Sometime in 2024, I saw Pariolodo’s one-man performance and immediately knew his art was one I wanted to experience again. See, it takes guts to stage a performance; it takes some level of old-wine audacity (like believing poetry is the next thing after weed) to entertain an audience of over a hundred for two hours, largely alone on stage, with poetry. So, I was hyped for A Match Made in Hell by Pariolodo and KJ.
Still, I struggled to step in. I had a movie evening on the same day, and I was not a crazy fan of comedies, particularly the ones within the context of marriage. But at the last minute, I decided to step into Pariolodo and KJ’s production world.

II
I step in, mid-performance. KJ’s oleku pulls me to front-row seat. The intimacy of the stage catches me, a dim screen at the centrepiece, flanked by an old TV, a radio, and a wooden chair, instantly transporting me to the 1970s, almost like walking into an Ade Love set.

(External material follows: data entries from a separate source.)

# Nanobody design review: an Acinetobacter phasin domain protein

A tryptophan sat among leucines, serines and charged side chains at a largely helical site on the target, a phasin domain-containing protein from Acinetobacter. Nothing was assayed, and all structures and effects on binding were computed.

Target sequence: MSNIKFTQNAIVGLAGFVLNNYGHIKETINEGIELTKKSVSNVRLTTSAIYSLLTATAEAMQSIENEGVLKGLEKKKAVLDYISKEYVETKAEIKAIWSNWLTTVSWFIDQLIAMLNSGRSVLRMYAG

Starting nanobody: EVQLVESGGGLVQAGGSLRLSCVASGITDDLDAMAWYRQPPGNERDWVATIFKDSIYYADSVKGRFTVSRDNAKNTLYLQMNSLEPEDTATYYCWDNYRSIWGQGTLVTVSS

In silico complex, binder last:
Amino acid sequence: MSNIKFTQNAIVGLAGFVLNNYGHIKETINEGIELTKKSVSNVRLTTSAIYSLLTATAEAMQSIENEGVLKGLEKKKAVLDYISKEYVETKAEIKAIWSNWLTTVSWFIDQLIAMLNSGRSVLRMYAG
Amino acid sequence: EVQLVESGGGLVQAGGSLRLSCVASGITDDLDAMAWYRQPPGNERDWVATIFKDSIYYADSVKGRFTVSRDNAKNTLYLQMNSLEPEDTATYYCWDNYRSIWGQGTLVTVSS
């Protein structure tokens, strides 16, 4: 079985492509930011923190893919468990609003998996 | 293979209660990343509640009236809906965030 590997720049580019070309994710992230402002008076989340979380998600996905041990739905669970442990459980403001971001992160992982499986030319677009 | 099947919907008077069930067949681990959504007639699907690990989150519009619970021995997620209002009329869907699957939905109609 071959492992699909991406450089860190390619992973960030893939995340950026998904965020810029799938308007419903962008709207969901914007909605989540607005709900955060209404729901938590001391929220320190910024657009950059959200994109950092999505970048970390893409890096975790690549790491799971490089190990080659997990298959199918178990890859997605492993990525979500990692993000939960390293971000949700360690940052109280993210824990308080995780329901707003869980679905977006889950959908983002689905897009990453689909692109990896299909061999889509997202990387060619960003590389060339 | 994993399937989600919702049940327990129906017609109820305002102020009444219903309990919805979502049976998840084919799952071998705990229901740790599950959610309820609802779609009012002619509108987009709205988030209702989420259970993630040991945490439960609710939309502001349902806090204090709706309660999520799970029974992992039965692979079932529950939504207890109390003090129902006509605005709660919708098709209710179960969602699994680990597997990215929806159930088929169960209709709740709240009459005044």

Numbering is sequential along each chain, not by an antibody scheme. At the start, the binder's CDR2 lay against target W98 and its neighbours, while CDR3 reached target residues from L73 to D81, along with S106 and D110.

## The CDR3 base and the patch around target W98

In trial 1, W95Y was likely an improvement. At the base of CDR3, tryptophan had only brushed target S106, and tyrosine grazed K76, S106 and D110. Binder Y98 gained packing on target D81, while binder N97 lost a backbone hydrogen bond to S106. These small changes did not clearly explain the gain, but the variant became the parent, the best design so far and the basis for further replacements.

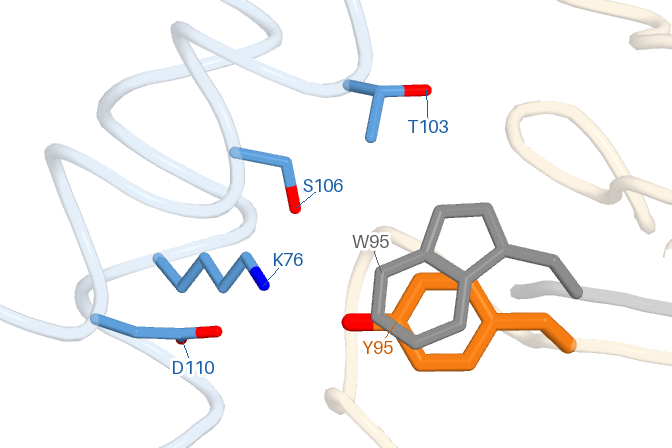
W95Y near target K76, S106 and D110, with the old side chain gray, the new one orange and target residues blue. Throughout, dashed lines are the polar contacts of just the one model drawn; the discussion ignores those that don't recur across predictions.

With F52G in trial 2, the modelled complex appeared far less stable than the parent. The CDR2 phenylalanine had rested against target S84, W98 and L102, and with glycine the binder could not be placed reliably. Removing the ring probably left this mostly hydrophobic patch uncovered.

The story unravels easily, the marriage of a flighty Igbo woman and a Yoruba man becoming the vessel for exploring pre-independence struggles, tribalism, gender wars, nepotism, and even hope.
The male lead strikes me immediately. He emotes with ease, moving fluidly from one emotion to another, building tension so well that both his highs and lows are felt collectively by the audience, carefully carrying me in the seams of his white, flowing agbada. The female lead, on the other hand, seems to hover between mid and high-level emotions. At first, I cannot connect with her, but as the production progresses, her characterisation opens up and her comic timing draws me in. Her character (a flighty woman who enjoys the benefits of the failing system but bolts at the sight of trouble) feels uncomfortably familiar. She reminds me of us: how we complain about someone jumping bank queues, yet rush to jump life queues riding on the backs of others.
Together, their dynamic somehow works. She is funny, volatile, and hypocritical in a way that reflects our own contradictions, while he becomes a paradigm of them: a minister without certificates, a man who loves his wife but also causes many of his own problems, a dreamer of a brighter future who still exploits the system for personal gain. He is us, just as she is us.
III
I struggle to follow the female lead, her lines feel performed, but not immersed in the flow of the production. I see an actor acting, rather than the character living. I also struggle with some lines across both leads. They are nice but regular, like cold pap on a drizzly Saturday morning; nice to have, but better gone.
The catchphrases amuse and confuse me. I love catchphrases, but I detest 2020s catchphrases in pre-independence settings. They make the audience laugh, but they take us out of the scene and bring us to the present for a moment. They leave us wondering if we are in 2025 or in the year the production wants us in.
I also struggle with the lightning which seems to only go on and off. Life is grey, the production explores the greys yet the lightning seems to only move from light to dark. If used more effectively, it could have deepened the storytelling even further.
IV
When I remember A Match Made in Hell, I will say:
“The lights leave, the big screen glows, the female lead sits in the wooden chair at the center of the stage, flanked by the box TV and cupboard, her gele tilts forward; such nostalgia for a generation redacted on stage.”

V
The production reminds me of Elnathan John’s Becoming Nigerian, especially during the duet about sharing the national cake. The synergy of the symbolic cough followed by the line, I am pregnant, captivates me. It is a spark of hope, so simple yet so resonant, birthing the sense of a better generation.
The production ends on this note of hope. And though I struggle to mingle afterwards (my shyness and anxiety often leave me tongue-tied unless I already have something concrete to say), I leave satisfied. It is time and money well spent.
It also leaves me reflecting on the blurred lines between spoken word productions and stage plays; this production blurs those lines often, but in a way that enriches the experience.
Finally, sitting in that theatre reminds me of how expensive it is for creatives to build platforms for themselves in this economy, and how many never get the chance. This production, despite those odds, is proof of what is still possible, and that is perhaps the most inspiring part.